## DATA TO PROCESS
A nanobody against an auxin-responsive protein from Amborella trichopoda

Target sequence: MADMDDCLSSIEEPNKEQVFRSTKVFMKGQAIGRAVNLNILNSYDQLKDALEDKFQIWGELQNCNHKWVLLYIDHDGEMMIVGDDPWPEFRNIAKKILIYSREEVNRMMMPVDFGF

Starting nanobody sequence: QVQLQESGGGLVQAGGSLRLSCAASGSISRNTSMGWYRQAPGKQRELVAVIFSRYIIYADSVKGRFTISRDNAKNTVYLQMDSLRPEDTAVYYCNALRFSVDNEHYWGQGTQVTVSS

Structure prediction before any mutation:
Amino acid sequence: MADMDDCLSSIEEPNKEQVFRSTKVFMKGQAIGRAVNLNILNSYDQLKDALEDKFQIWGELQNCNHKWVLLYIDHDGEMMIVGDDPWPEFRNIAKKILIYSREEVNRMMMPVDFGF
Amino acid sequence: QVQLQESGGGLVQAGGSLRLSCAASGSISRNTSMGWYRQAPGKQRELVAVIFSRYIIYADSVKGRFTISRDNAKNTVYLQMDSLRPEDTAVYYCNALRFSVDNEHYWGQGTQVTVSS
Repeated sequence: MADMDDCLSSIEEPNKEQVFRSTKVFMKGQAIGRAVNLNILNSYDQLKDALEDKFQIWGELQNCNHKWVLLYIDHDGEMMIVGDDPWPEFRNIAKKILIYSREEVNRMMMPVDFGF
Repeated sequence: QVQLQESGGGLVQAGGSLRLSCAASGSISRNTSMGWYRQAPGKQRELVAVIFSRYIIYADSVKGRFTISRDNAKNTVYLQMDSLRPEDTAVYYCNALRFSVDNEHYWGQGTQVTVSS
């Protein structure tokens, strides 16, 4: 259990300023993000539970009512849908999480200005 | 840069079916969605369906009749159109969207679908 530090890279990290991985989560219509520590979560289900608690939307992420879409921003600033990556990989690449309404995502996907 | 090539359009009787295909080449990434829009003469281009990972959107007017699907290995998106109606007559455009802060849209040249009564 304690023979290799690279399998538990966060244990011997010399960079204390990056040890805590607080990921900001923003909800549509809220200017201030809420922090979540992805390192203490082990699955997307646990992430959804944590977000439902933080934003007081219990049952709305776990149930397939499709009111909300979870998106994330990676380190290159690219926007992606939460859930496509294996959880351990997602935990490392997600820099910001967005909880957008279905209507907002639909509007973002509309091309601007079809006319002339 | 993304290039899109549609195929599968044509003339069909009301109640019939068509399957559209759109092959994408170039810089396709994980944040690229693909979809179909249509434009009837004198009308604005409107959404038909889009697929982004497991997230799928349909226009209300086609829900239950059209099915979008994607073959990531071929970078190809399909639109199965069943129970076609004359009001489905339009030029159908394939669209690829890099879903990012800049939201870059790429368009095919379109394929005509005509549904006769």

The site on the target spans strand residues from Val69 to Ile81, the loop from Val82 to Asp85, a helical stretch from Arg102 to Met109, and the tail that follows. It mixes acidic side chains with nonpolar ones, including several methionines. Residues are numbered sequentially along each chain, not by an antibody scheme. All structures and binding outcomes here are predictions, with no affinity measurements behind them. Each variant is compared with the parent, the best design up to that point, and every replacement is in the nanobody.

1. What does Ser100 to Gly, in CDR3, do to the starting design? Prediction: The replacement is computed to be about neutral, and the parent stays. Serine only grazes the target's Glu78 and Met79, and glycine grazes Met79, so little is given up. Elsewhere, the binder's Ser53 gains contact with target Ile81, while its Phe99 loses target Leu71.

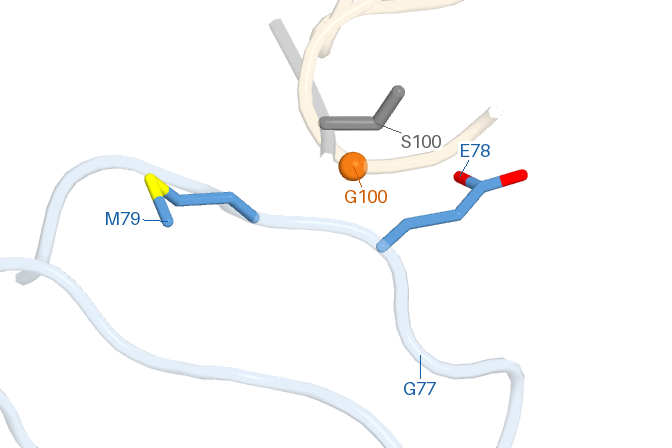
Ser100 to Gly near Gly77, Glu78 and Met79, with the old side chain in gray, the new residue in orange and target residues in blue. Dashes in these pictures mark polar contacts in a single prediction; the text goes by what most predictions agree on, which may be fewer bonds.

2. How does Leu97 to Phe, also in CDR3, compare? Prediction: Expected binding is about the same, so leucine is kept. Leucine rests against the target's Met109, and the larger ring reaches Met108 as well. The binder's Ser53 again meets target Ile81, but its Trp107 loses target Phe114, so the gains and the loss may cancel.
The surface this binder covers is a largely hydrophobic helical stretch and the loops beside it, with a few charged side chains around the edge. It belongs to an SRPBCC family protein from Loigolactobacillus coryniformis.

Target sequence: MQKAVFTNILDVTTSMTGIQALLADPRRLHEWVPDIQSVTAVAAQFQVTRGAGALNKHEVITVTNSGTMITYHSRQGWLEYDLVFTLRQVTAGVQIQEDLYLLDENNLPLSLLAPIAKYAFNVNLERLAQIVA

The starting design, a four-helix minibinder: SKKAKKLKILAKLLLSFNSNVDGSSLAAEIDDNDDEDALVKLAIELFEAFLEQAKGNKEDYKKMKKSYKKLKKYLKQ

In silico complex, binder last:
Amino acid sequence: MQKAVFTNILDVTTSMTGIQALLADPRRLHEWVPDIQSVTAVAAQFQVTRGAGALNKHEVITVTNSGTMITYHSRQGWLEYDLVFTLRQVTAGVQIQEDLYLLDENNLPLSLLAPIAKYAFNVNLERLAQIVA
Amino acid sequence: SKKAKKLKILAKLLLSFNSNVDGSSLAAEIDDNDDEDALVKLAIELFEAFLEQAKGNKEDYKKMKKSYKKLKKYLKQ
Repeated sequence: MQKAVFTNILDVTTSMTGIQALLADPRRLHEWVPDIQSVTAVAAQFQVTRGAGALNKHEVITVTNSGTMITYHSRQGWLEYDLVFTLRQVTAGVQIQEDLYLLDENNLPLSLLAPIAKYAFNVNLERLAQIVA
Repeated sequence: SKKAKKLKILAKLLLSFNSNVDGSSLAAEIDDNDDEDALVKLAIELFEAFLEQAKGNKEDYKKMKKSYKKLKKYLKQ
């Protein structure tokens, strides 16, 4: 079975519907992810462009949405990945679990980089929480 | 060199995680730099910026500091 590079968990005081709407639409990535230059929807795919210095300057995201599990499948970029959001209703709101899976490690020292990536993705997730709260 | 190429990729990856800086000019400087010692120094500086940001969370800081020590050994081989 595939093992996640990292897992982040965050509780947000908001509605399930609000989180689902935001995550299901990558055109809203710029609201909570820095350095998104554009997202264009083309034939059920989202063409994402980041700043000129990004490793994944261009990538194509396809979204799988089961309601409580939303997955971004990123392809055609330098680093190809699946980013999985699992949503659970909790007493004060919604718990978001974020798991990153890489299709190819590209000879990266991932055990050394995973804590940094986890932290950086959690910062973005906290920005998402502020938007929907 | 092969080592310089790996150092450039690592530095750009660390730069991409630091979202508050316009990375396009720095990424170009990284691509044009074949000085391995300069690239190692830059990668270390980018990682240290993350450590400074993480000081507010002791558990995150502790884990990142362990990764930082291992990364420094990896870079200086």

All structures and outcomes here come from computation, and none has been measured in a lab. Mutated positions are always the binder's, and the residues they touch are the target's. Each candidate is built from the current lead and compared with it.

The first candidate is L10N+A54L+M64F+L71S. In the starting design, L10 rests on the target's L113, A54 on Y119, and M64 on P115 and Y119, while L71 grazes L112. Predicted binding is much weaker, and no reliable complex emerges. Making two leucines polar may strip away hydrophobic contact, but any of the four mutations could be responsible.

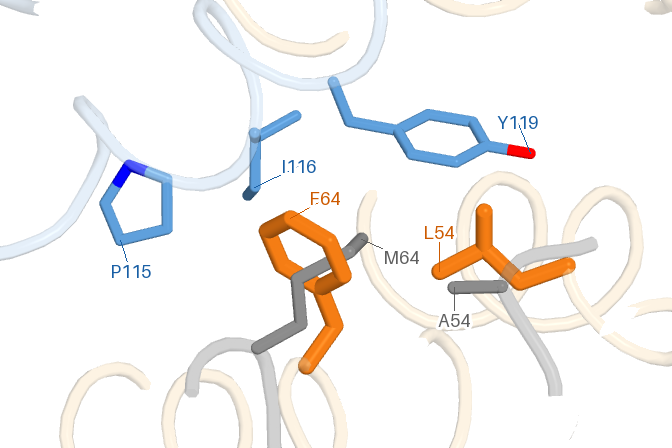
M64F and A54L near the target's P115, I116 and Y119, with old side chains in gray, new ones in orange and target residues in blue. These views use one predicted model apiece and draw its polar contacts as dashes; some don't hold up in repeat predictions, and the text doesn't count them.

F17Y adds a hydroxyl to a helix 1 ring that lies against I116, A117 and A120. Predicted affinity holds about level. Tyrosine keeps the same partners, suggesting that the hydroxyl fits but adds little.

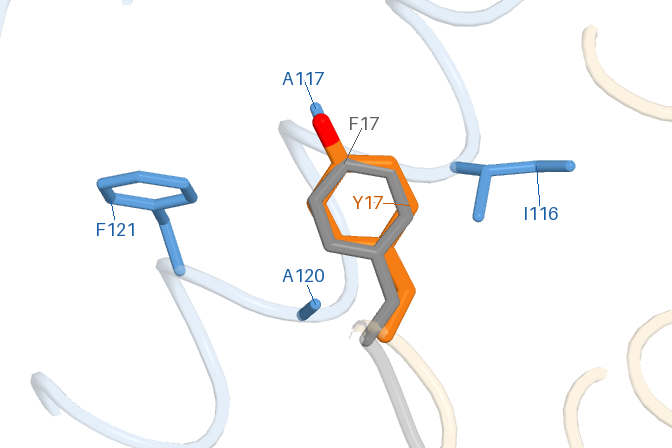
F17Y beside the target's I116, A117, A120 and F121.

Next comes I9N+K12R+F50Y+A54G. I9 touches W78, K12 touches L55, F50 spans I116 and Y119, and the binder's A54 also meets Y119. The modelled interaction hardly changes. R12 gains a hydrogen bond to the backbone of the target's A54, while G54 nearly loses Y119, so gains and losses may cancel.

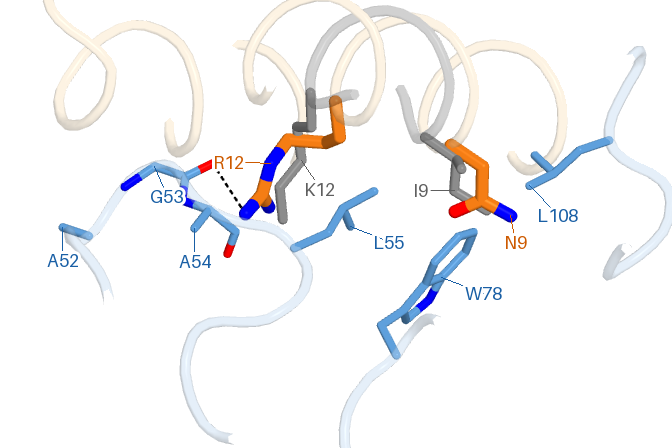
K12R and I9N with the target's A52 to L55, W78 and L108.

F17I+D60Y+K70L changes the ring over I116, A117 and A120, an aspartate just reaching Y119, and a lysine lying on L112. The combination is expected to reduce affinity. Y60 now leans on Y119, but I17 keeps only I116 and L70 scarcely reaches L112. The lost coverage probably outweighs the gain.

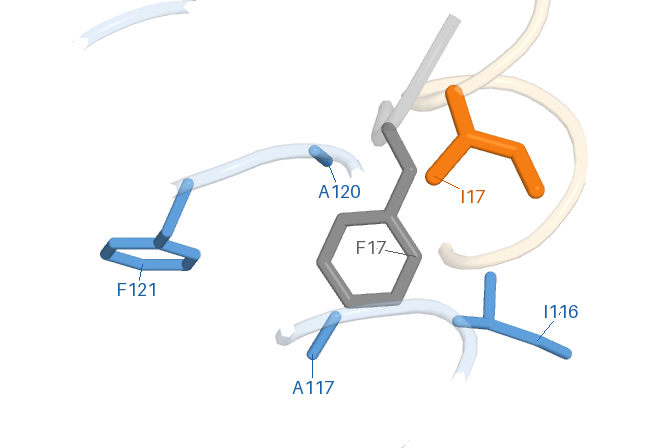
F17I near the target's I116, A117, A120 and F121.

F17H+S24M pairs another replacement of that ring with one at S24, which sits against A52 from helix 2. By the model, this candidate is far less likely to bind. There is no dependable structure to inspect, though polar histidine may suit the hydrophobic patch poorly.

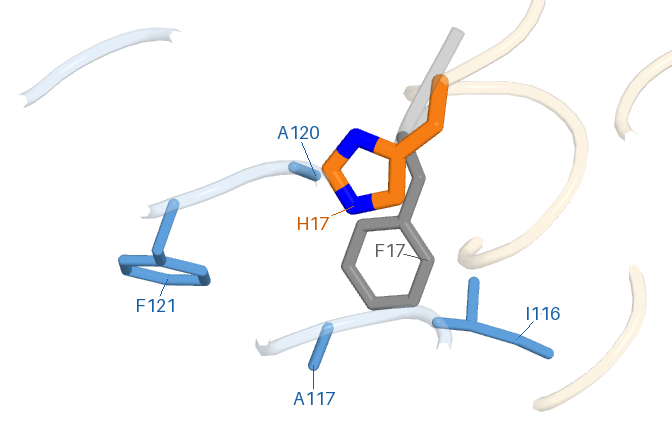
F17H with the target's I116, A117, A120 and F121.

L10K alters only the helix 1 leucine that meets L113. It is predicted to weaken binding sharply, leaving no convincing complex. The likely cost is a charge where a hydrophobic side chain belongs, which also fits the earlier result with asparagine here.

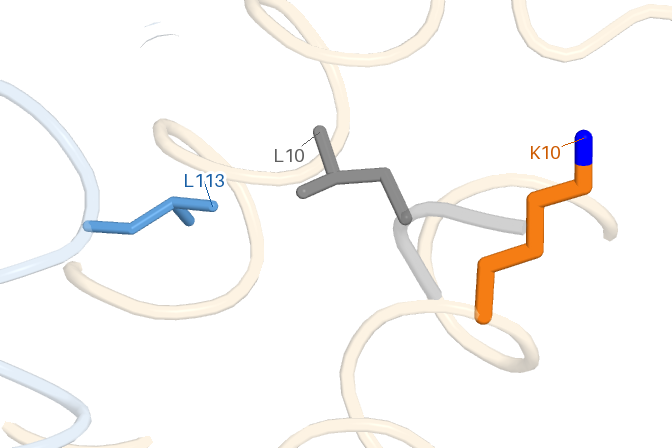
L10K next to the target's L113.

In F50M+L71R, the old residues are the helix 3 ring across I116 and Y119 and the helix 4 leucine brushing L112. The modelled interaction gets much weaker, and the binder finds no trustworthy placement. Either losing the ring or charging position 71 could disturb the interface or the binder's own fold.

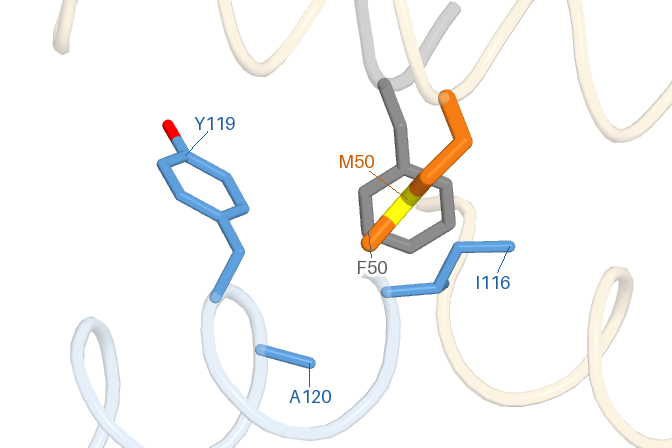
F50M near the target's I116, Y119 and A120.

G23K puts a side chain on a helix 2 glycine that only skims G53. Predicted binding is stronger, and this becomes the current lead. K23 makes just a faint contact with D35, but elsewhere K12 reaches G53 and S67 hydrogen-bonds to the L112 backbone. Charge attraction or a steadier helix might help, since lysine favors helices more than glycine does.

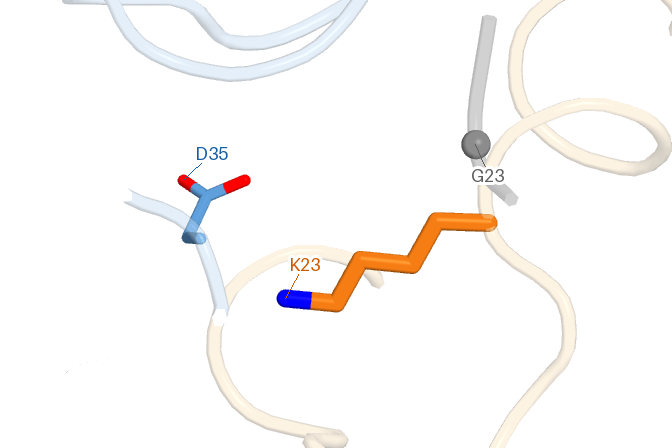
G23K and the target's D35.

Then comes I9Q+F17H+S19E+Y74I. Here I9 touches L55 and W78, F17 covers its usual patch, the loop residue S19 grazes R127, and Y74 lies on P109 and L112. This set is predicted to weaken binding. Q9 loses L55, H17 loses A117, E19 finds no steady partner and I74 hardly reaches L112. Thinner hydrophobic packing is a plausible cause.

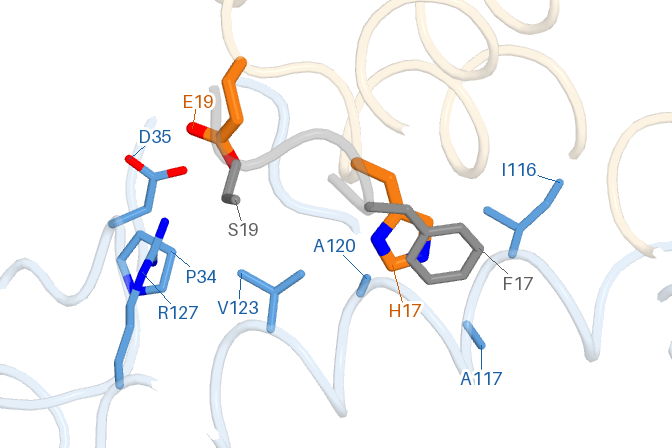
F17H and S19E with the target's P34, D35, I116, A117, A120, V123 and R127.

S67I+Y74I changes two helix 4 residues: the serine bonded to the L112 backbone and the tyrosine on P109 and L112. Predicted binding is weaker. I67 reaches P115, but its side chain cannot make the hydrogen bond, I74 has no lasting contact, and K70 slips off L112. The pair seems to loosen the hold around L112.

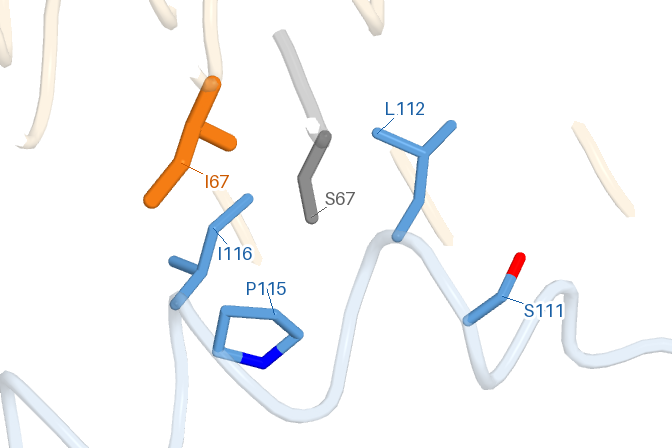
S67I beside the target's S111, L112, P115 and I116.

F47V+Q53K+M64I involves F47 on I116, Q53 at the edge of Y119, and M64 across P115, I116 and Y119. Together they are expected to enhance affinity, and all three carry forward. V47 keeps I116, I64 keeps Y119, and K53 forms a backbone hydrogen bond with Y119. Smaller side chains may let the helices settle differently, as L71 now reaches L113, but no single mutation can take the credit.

## TASK STATEMENT
Which lines above run from the one containing "16, 4: 259990300023993000539970009512849908999480200005" to the one containing "The site on"? Give them again exactly, both ends included.

## EXERCISE RESPONSE
């Protein structure tokens, strides 16, 4: 259990300023993000539970009512849908999480200005 | 840069079916969605369906009749159109969207679908 530090890279990290991985989560219509520590979560289900608690939307992420879409921003600033990556990989690449309404995502996907 | 090539359009009787295909080449990434829009003469281009990972959107007017699907290995998106109606007559455009802060849209040249009564 304690023979290799690279399998538990966060244990011997010399960079204390990056040890805590607080990921900001923003909800549509809220200017201030809420922090979540992805390192203490082990699955997307646990992430959804944590977000439902933080934003007081219990049952709305776990149930397939499709009111909300979870998106994330990676380190290159690219926007992606939460859930496509294996959880351990997602935990490392997600820099910001967005909880957008279905209507907002639909509007973002509309091309601007079809006319002339 | 993304290039899109549609195929599968044509003339069909009301109640019939068509399957559209759109092959994408170039810089396709994980944040690229693909979809179909249509434009009837004198009308604005409107959404038909889009697929982004497991997230799928349909226009209300086609829900239950059209099915979008994607073959990531071929970078190809399909639109199965069943129970076609004359009001489905339009030029159908394939669209690829890099879903990012800049939201870059790429368009095919379109394929005509005509549904006769």

The site on the target spans strand residues from Val69 to Ile81, the loop from Val82 to Asp85, a helical stretch from Arg102 to Met109, and the tail that follows. It mixes acidic side chains with nonpolar ones, including several methionines. Residues are numbered sequentially along each chain, not by an antibody scheme. All structures and binding outcomes here are predictions, with no affinity measurements behind them. Each variant is compared with the parent, the best design up to that point, and every replacement is in the nanobody.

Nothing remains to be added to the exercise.